• **WORK INSTRUCTIONS**: Of the entries below, return only those lines from the line with "Each trial below" to the line with "What happens if", exactly, both included.

• **Extracted records**:
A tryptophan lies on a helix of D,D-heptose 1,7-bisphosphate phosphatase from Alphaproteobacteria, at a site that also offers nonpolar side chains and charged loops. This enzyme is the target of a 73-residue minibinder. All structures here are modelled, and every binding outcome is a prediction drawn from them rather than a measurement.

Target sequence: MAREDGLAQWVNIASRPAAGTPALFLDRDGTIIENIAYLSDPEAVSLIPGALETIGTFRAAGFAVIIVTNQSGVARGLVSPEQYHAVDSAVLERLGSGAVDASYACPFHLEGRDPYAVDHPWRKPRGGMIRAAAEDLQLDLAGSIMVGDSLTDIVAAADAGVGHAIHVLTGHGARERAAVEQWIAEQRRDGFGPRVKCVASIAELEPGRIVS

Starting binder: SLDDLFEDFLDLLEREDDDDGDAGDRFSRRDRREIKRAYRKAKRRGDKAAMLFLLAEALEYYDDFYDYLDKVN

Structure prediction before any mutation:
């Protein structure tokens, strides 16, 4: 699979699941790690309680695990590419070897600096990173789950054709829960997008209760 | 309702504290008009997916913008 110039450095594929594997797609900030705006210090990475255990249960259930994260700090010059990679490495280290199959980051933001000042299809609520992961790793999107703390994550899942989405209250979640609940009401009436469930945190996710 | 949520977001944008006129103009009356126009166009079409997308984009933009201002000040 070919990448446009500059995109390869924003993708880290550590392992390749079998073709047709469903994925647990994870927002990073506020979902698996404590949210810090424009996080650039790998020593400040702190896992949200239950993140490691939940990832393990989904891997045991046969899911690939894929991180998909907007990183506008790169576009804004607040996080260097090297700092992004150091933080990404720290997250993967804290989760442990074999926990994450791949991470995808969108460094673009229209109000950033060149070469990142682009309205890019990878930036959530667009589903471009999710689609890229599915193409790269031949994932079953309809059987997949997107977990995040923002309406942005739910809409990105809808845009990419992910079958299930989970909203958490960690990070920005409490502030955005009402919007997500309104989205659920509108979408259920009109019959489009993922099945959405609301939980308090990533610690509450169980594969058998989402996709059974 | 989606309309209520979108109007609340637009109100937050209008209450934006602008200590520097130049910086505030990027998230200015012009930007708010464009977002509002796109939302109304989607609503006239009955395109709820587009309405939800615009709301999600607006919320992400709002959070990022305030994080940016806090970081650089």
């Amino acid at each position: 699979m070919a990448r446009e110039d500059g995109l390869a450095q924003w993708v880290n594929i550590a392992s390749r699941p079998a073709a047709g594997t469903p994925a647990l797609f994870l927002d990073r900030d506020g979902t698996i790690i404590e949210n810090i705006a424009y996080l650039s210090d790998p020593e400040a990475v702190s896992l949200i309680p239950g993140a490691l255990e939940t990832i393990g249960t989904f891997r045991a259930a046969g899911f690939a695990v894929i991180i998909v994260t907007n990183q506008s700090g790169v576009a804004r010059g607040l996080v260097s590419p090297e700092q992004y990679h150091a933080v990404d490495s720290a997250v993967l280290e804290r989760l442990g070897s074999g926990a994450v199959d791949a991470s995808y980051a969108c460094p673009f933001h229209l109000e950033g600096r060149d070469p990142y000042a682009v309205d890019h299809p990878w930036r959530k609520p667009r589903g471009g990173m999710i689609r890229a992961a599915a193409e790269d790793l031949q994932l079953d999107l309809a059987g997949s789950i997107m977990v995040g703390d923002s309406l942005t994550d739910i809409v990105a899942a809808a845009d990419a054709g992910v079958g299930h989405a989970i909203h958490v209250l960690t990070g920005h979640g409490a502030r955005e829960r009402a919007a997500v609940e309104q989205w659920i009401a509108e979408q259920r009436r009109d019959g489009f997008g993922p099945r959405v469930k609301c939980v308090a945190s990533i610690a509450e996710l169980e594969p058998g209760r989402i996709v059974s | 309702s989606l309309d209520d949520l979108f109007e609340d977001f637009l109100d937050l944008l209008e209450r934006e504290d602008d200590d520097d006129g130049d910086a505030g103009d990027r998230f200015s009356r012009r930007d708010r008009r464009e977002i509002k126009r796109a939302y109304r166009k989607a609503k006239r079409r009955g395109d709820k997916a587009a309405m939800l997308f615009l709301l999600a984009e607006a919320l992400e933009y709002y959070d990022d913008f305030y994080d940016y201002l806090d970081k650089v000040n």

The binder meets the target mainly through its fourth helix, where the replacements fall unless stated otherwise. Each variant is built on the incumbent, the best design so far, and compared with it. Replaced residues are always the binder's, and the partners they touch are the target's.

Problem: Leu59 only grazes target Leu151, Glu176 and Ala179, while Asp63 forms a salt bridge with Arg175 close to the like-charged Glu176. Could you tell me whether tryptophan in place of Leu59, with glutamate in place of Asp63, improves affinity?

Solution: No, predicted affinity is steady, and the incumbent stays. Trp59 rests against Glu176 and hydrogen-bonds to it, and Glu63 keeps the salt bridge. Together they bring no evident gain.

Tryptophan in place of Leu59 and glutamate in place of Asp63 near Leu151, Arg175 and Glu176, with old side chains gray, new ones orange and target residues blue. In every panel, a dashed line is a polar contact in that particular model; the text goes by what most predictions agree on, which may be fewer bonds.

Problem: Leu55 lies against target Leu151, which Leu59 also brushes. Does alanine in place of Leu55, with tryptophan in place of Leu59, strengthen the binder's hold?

==

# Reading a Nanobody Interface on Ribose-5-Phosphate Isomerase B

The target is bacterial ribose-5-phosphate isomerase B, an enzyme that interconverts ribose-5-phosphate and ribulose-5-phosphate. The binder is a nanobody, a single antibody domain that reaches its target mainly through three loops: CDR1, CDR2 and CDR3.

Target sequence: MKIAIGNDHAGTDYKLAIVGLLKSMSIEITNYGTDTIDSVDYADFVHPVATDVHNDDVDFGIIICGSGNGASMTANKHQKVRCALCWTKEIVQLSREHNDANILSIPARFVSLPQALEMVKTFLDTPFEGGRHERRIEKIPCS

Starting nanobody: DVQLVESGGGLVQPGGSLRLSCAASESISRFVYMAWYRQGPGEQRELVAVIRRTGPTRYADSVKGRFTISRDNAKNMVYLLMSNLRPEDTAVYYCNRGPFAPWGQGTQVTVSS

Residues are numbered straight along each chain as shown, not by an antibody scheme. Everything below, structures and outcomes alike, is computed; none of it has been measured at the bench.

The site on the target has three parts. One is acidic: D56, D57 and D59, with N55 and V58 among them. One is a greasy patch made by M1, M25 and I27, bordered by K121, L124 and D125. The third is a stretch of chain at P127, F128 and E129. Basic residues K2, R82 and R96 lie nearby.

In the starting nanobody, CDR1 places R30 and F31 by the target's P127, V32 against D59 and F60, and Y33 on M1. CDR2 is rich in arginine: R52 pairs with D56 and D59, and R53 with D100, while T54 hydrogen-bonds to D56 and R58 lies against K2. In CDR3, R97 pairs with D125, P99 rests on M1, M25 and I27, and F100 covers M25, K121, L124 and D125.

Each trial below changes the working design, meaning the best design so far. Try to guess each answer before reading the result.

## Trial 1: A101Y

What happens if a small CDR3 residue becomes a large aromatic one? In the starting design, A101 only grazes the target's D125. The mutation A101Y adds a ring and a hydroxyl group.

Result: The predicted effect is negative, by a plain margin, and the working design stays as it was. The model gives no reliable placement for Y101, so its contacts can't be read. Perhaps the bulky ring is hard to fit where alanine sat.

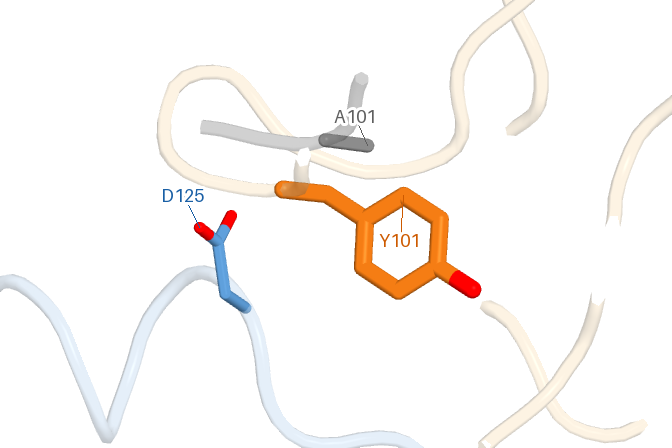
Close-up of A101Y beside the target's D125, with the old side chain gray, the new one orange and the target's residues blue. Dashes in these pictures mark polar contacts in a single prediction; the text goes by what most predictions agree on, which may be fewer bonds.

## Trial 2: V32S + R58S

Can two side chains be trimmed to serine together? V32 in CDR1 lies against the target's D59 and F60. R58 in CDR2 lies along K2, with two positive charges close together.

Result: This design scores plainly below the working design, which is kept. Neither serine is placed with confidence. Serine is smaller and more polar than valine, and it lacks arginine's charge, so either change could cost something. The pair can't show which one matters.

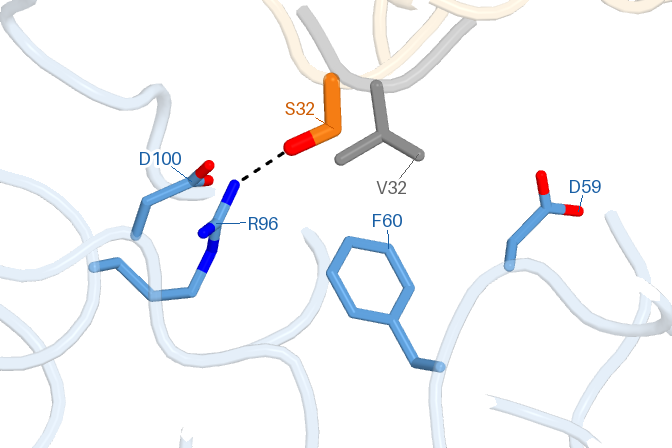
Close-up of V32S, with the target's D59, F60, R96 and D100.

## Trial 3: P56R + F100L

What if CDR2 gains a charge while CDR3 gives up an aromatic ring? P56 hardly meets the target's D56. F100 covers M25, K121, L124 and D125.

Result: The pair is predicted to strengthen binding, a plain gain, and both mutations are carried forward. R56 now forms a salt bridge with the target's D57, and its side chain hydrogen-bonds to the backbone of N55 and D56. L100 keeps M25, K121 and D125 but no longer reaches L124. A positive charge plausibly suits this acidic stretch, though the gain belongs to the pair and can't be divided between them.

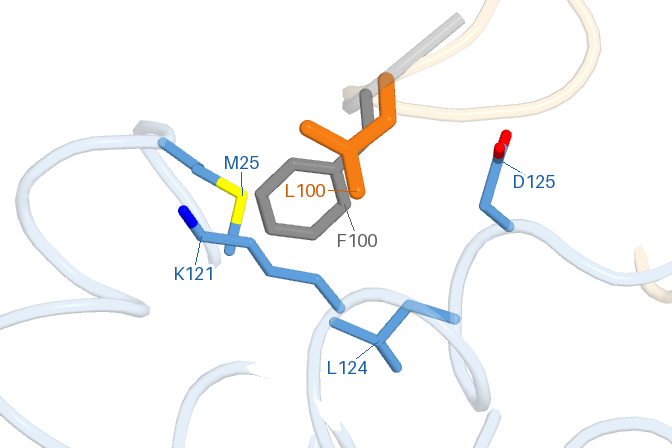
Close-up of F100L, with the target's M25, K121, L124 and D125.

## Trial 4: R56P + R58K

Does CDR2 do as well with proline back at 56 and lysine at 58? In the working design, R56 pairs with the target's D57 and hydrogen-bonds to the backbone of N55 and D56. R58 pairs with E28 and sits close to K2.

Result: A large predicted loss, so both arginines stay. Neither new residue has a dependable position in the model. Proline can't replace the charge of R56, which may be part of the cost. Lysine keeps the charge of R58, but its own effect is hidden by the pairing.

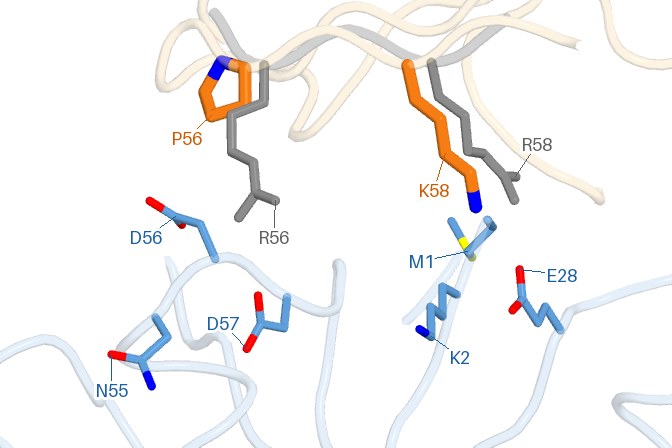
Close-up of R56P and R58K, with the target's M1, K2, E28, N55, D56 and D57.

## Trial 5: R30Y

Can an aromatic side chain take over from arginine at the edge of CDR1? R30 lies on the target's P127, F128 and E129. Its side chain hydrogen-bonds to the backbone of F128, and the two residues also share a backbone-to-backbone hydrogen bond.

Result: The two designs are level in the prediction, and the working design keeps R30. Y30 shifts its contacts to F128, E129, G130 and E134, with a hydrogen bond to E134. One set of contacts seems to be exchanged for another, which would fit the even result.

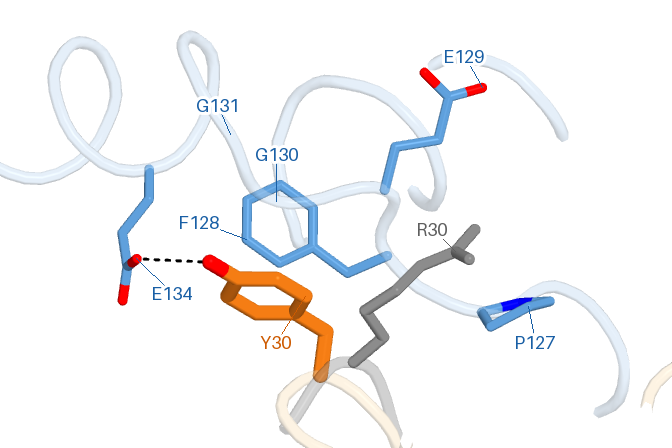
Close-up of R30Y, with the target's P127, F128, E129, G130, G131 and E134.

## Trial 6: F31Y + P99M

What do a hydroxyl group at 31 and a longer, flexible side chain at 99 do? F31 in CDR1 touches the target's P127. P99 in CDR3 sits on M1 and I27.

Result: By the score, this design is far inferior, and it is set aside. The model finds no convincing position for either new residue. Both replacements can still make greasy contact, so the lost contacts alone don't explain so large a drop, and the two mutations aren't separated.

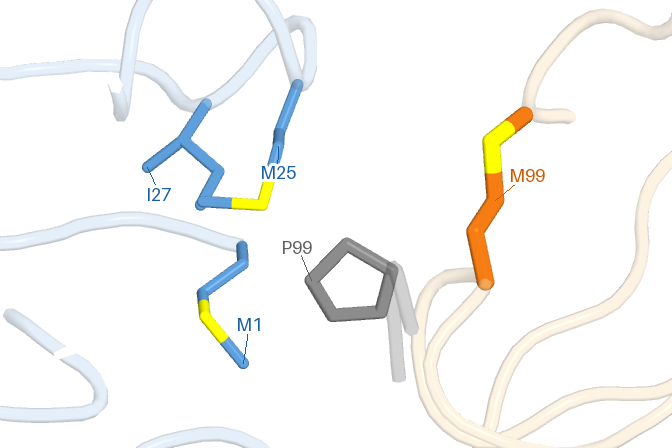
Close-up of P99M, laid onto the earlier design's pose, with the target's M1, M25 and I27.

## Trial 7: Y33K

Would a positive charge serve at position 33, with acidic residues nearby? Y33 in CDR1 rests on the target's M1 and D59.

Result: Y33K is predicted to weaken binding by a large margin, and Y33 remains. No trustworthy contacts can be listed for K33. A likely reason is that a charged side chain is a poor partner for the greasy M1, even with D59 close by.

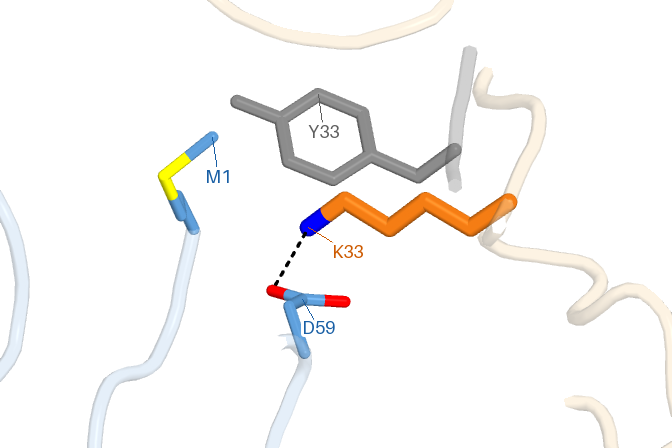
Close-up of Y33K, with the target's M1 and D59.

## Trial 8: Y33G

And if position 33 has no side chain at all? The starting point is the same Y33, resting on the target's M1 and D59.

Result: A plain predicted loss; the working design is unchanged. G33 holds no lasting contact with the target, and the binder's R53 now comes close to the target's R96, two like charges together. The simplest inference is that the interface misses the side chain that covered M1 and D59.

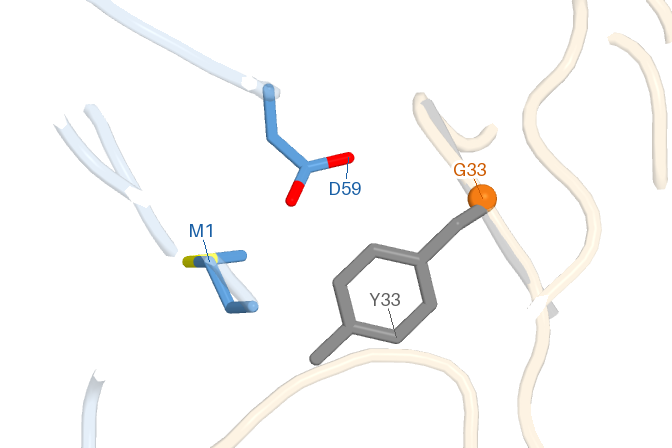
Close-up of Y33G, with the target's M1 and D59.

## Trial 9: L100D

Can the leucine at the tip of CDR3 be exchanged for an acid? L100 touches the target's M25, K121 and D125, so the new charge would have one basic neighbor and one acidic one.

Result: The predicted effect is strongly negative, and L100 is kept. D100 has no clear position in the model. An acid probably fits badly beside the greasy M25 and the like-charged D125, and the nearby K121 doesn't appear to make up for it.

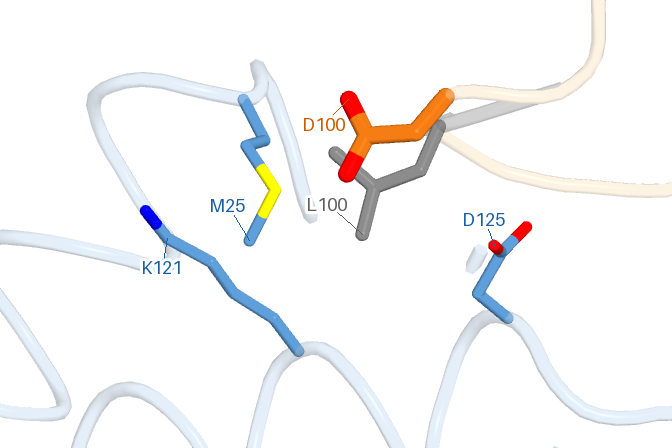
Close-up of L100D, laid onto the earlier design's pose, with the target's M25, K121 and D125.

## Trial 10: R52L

• **OUTPUT**:
Each trial below changes the working design, meaning the best design so far. Try to guess each answer before reading the result.

## Trial 1: A101Y

What happens if a small CDR3 residue becomes a large aromatic one? In the starting design, A101 only grazes the target's D125. The mutation A101Y adds a ring and a hydroxyl group.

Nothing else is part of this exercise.